Diphenyloctyl phosphate and tris(2,2,2-trifluoroethyl) phosphite as flame-retardant additives for Li-ion cell electrolytes at elevated temperature

• Published in: Journal of power sources Vol. 180; no. 1; pp. 561 - 567
• Main Authors: Nam, Tae-Heum, Shim, Eun-Gi, Kim, Jung-Gu, Kim, Hyun-Soo, Moon, Seong-In
• Format: Journal Article
• Language: English
• Published: Lausanne Elsevier B.V 15.05.2008; Elsevier Sequoia
• Subjects: Applied sciences; Diphenyloctyl phosphate; Direct energy conversion and energy accumulation; Electric cells; Electrical engineering.
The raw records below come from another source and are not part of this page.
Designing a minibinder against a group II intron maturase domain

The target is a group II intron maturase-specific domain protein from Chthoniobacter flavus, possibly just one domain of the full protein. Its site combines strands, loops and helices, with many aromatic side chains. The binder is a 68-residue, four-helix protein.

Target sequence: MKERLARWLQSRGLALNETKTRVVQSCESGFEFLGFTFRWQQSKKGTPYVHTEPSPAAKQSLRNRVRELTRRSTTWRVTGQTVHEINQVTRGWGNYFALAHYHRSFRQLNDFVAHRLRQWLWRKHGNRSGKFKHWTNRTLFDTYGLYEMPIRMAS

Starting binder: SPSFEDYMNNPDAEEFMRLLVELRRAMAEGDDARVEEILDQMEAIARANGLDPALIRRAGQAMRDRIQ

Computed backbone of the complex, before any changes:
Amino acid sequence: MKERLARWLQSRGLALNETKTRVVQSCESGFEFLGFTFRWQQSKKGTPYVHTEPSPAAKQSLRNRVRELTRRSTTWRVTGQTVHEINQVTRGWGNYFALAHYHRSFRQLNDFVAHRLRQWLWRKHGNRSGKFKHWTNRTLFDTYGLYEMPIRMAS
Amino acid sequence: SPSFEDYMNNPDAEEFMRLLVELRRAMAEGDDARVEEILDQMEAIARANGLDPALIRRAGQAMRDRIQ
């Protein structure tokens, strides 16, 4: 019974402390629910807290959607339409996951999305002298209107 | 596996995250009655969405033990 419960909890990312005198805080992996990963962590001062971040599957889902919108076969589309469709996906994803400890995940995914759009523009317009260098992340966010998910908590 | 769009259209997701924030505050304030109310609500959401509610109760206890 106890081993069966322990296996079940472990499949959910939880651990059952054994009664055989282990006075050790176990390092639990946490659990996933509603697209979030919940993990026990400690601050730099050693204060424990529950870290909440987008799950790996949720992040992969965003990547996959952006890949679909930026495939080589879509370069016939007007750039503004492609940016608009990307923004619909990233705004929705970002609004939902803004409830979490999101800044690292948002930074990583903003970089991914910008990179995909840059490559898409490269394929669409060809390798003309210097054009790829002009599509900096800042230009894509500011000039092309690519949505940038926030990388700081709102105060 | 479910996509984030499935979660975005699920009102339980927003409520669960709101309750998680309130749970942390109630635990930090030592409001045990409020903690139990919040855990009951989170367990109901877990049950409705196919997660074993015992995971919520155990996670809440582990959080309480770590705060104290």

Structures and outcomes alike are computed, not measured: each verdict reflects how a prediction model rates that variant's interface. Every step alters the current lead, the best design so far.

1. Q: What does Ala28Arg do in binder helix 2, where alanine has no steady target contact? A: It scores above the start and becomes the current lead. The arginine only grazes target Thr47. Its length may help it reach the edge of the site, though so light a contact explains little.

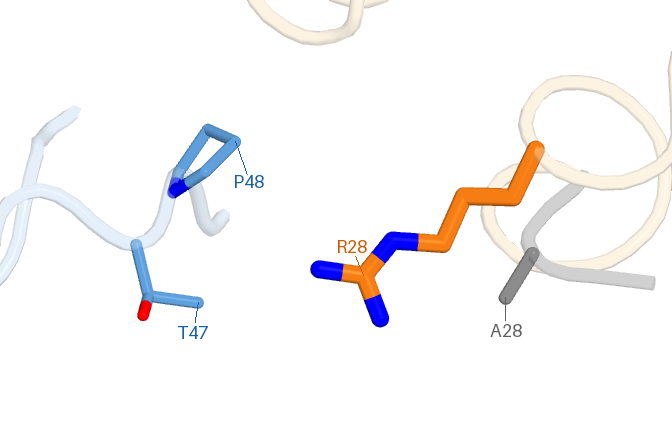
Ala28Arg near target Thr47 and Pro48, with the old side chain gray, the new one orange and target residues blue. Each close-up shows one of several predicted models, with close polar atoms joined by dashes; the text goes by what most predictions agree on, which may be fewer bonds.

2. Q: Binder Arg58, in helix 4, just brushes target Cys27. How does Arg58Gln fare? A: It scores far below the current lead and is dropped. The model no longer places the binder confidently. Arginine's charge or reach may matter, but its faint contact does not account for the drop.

Electrical power engineering; Electrical power engineering; Electrochemical conversion: primary and secondary batteries, fuel cells; Electrochemical impedance spectroscopy; Electrolyte; Electrolytes; Electrolytic cells; Exact sciences and technology; Flame-retardant additives; High temperature; Li-ion battery; Lithium batteries; Microorganisms; Phosphates; Tris(2,2,2-trifluoroethyl) phosphite; Tris(2,2,2-trifluoroethyl) phosphite; Diphenyloctyl phosphate; Electrolyte; Li-ion battery; Flame-retardant additives; Phosphates; Scanning electron microscopy; Anode; Cathode; Flame retardant; Secondary cell; Discharge charge cycle; Lithium battery; Additive; Phosphites; Performance; Electrochemical impedance spectroscopy
• ISSN: 0378-7753; 1873-2755
• DOI: 10.1016/j.jpowsour.2008.01.061

The effect of diphenyloctyl phosphate (DPOF) and tris(2,2,2-trifluoroethyl) phosphite (TTFP) as flame-retardant (FR) additives in the liquid electrolyte of Li-ion cells is evaluated at both elevated temperature (40 °C) and room temperature (RT, 25 °C). The tested cells use mesocarbon microbeads (MCMB) and LiCoO 2 as the anode and cathode materials, respectively. Cell characteristics are investigated by means of electrochemical impedance spectroscopy (EIS) and scanning electron microscopy (SEM). The results of the cycle performance tests demonstrate the superior discharge capacity and capacity retention of the DPOF-containing cell compared will TTFP after cycling at both RT and 40 °C. Therefore, these results confirm the promising potential of DPOF as an FR additive for improving the electrochemical performance of Li-ion batteries.